According to the researchers, their brain-robot interface proved capable of carrying through 20 distinct everyday tasks, including cooking, cleaning, personal care, and more. Besides the sheer ability to execute tasks, NOIR also aims to be able to learn about and better adapt to users' intentions using AI:
The effectiveness of the system is improved by its synergistic integration of robot learning algorithms, allowing for NOIR to adapt to individual users and predict their intentions. Our work enhances the way humans interact with robots, replacing traditional channels of interaction with direct, neural communication.
NOIR uses a first component to decode goals processing brain signals and another to support a library of primitive tasks.
The first component is implemented as a modular pipeline that uses EEG signals to decode user intentions. To understand what object to manipulate, the first pipeline module relies on steady state visually evoked potentials (SSVEPs), i.e., rhythmic stimuli arising in the occipital lobe, which is commonly associated with the visual cortex. Those stimuli are then classified using Canonical Correlation Analysis (CCA) to create a Canonical Reference Signal which is matched to the EEG signal to identify the object that was made to flicker at that frequency.
The next pipeline stage deals with decoding the action to carry through on the target object. This is accomplished using motor imagery (MI) signals which are translated into one of four available classes, namely Left Hand, Right Hand, Legs, and Rest, to identify the body part that the user imagines using to carry through the task.
Finally, EEG signals are used again to guide a cursor on a screen and select the location for executing the skill. A special safety mechanism is implemented at this stage to allow the user to confirm or interrupt the operation. To this aim, the system collects electrical signals generated from facial muscles. For example, if the user frowns or clenches their jaw, the ensuing signals are interpreted as a negative response.
The second component implements a parametrized library of robot skills which include picking, pushing, placing, and others. Those fundamental skills can be combined to create more complex tasks.

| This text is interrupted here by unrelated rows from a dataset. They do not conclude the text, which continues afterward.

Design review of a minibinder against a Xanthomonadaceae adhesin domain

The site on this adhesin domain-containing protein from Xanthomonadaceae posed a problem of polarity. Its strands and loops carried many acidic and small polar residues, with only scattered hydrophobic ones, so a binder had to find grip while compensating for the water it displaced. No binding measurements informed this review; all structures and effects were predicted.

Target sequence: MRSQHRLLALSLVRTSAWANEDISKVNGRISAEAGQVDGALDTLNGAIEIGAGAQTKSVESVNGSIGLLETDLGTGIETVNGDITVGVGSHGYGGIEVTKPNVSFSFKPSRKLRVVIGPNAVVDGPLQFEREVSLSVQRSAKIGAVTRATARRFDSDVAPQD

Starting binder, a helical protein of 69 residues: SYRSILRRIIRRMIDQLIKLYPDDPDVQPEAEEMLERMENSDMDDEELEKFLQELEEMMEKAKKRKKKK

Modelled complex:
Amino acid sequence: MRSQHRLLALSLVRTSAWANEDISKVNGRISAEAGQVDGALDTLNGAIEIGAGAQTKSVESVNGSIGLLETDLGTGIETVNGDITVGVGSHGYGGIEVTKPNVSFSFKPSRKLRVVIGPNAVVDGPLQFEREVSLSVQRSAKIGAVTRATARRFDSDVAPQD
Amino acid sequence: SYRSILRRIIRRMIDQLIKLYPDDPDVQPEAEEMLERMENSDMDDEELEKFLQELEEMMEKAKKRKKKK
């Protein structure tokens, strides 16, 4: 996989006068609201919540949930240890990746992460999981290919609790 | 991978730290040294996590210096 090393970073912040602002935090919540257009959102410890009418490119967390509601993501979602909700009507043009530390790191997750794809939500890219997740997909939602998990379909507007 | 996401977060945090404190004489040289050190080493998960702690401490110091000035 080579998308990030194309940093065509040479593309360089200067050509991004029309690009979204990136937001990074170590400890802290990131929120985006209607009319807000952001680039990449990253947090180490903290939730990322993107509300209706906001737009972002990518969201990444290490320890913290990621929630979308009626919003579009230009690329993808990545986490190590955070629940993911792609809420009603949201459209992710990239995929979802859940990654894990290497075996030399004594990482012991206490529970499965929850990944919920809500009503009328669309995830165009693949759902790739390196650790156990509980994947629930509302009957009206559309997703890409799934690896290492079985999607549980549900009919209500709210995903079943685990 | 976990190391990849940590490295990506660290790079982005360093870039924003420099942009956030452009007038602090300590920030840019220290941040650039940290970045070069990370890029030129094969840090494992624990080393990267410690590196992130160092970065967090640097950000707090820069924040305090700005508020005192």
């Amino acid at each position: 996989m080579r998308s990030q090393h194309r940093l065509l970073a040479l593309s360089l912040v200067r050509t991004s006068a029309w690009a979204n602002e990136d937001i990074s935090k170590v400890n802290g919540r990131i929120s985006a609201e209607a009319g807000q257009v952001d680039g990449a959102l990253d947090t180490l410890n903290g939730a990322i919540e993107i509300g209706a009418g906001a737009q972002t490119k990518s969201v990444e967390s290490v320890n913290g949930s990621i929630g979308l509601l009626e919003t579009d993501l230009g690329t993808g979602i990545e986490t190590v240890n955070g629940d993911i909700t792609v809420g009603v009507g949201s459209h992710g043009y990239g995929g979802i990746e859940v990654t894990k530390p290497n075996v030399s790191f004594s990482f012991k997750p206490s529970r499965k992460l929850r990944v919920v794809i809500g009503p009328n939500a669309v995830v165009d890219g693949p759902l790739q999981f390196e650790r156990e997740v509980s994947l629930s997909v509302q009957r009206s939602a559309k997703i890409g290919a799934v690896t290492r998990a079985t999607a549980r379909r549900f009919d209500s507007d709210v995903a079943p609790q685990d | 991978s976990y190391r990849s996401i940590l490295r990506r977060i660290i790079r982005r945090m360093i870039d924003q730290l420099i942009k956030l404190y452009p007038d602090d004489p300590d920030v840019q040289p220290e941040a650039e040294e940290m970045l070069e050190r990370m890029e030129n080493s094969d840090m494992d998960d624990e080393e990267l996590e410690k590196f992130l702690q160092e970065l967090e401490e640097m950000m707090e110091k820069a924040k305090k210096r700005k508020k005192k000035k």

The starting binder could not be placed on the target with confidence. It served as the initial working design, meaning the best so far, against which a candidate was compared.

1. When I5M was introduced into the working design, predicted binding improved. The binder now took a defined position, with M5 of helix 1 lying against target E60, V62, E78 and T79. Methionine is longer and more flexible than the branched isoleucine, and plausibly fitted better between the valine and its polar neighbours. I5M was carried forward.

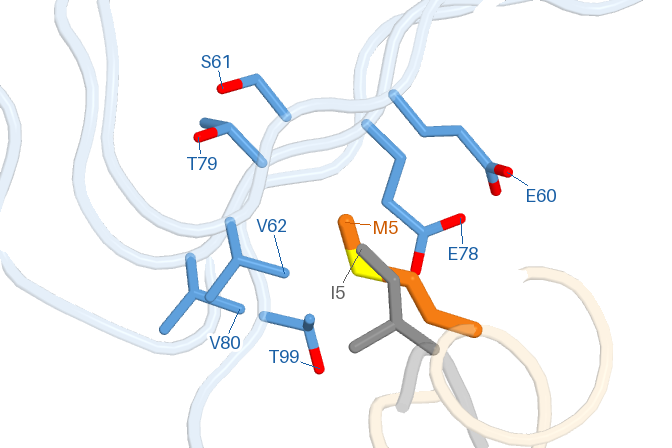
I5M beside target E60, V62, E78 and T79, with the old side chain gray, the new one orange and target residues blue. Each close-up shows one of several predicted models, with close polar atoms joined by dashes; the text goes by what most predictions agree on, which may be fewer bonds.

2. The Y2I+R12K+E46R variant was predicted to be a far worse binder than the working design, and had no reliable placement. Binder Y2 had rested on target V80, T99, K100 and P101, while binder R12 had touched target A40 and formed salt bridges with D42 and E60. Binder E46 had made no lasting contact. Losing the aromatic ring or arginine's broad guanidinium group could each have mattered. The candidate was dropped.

According to the researchers, NOIR has been able to accomplish 20 long-horizon tasks made of 4 to 15 skills, including meal preparation, cleaning, personal care, and entertainment. Each task required a number of successive attempts, ranging from 1 to 3.33, while the mean task completion time was about 20 minutes.
While these results show that a system like NOIR entails some inefficiencies in comparison with humans accomplishing the same tasks, especially in the first attempts, the researchers are confident that robot learning methods have the potential to address those inefficiencies over time.